The passage of the Medicare & CHIP Reauthorization Act (MACRA) of 2015 has formally defined the role that a new set of reimbursement models, known collectively by the Centers for Medicare & Medicaid Services (CMS) as Alternative Payment Models (APMs), will play in the upcoming decades in setting the terms for provider reimbursement.1 This set of models stands in contrast against the upcoming Merit-Based Incentive Payment System (MIPS) modifications to the traditional Fee-For-Service (FFS) reimbursement system that has been the cornerstone for CMS reimbursement for decades. Since fully qualifying APMs are not required to participate in upcoming competitive comparison of provider and organizational metrics (and subsequent positive or negative fee schedule adjustments) in a somewhat bell curve fashion like MIPS will, it is becoming increasingly prudent for many ‘at-risk for penalization’ practices to consider moving to these models in anticipation of the new changes. Despite the looming penalizations some will face under MIPS, it is worth reminding many that the goal of APMs is not to force MIPS-based provider competition for reallocated reimbursements.

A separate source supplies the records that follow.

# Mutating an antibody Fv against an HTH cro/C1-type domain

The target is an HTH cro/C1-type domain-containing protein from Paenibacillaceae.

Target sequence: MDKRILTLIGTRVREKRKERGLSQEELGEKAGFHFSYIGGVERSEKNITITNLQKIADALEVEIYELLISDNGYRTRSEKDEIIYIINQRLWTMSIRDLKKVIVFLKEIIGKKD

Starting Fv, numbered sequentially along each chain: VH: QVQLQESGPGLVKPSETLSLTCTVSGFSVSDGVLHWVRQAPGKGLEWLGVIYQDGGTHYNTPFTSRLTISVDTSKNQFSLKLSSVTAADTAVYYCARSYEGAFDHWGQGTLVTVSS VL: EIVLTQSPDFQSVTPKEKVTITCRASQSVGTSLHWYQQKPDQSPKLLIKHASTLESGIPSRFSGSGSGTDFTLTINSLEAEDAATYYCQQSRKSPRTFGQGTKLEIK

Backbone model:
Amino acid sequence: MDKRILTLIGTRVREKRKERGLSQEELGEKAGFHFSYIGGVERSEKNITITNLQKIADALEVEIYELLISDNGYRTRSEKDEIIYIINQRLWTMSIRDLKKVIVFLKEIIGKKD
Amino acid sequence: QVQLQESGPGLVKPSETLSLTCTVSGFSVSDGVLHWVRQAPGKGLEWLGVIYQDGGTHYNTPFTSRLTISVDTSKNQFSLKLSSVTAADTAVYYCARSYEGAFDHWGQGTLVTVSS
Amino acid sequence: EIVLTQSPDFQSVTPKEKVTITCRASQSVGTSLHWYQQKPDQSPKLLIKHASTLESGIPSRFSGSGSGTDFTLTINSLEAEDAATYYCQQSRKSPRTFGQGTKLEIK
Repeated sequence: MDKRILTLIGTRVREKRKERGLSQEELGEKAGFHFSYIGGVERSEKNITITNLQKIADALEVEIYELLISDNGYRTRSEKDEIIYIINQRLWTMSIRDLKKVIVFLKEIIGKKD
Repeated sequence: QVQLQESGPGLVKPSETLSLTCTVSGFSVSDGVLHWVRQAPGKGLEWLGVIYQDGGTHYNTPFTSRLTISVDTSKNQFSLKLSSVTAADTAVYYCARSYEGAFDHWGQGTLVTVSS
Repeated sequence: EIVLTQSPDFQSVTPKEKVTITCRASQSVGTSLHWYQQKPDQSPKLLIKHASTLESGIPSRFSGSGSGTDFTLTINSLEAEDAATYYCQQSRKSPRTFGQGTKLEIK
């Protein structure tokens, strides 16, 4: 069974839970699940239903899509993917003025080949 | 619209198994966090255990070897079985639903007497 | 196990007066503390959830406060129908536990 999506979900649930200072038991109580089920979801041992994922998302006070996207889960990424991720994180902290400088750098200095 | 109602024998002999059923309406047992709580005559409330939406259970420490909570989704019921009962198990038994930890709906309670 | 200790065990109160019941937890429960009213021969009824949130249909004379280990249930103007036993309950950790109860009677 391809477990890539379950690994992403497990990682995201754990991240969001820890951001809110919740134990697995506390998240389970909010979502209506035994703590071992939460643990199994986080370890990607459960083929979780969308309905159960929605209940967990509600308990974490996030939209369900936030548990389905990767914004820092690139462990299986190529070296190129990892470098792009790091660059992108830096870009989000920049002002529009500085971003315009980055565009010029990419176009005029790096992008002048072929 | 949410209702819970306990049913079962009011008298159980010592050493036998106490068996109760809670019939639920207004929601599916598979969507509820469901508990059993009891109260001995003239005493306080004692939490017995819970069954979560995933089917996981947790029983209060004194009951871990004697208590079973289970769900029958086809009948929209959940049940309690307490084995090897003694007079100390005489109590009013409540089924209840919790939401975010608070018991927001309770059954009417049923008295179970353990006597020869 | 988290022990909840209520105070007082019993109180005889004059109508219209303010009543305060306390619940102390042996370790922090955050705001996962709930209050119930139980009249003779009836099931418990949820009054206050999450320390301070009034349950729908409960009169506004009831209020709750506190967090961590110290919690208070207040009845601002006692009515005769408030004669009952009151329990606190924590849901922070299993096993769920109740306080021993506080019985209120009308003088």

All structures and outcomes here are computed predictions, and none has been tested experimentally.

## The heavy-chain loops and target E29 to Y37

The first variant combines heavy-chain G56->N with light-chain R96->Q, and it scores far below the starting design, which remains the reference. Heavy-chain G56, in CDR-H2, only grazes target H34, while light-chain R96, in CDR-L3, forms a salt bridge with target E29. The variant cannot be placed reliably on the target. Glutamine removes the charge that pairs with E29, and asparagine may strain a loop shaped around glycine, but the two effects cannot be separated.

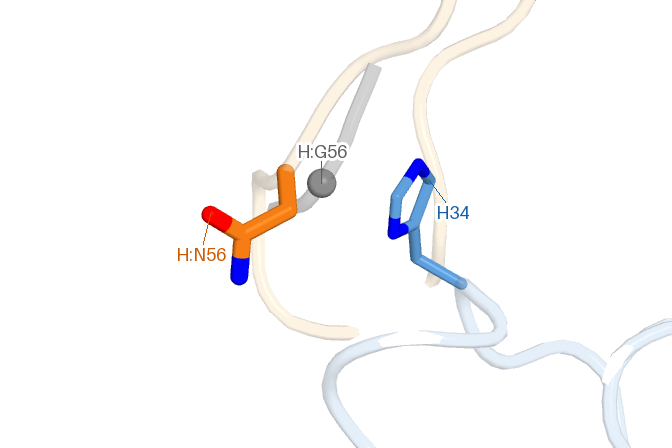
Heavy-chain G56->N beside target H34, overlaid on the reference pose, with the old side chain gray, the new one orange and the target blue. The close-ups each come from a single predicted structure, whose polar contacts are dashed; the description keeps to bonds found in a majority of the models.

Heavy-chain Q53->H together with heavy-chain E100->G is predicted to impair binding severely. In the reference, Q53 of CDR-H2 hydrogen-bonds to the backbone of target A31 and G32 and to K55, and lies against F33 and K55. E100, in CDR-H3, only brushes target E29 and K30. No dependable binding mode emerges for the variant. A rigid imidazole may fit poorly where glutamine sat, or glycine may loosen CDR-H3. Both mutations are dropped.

The ‘Mysterious’ Structure of an APM
The technical definition of a fully qualifying APM, as defined in MACRA, is “a participant in the Comprehensive Primary Care (CPC) initiative through the Center for Medicare & Medicaid Innovation (CMMI), a model expanded under the CMMI which does not include Health Care Innovation Award recipients, a Medicare Shared Savings Program Accountable Care Organization (ACO), or is approved in a Medicare Health Care Quality Demonstration Program OR Medicare Acute Care Episode Demonstration Program.” Furthermore, an APM that is CMS approved must also track and meet “quality measures comparable to measures under MIPS (see below), use a certified Electronic Health Record (EHR), bear more than ‘nominal financial risk’ (presumptively far less than the CMS’s ‘substantial risk’ definition of 25% of revenues) OR is a medical home expanded under the CMMI, and has increasing percentage of payments linked to value through Medicare or all third party payer APMs (which can range in time to between 25-75% of all-payer reimbursements).”
This may all seem like incomprehensible jargon at first, but the fundamental common thread on further analysis is that any adoption of an alternative model (either a modified version of one that already is in wide spread use or a genuinely novel one) must be approved by CMS through a prior effective clinical demonstration of feasibility and must provide ongoing metric based performance evaluation of provider quality improvement. These performance criteria must then be gauged against a set of CMS quality standards that have been in place for quite some time under a variety of names and initiatives. These initiatives, mostly implied rather than listed by name in the legislation, include the Modified Stage 2 or 3 Meaningful Use Criteria of the EHR Incentive Program, the Physician Quality Reporting System (PQRS), and the Value Modifier (VM), which will all be consolidated under MIPS changes to the FFS reimbursement schedule in 2019. For all of the complicated phrasing of MACRA’s definitions, this is the underlying technical definition based on current and upcoming CMS initiatives.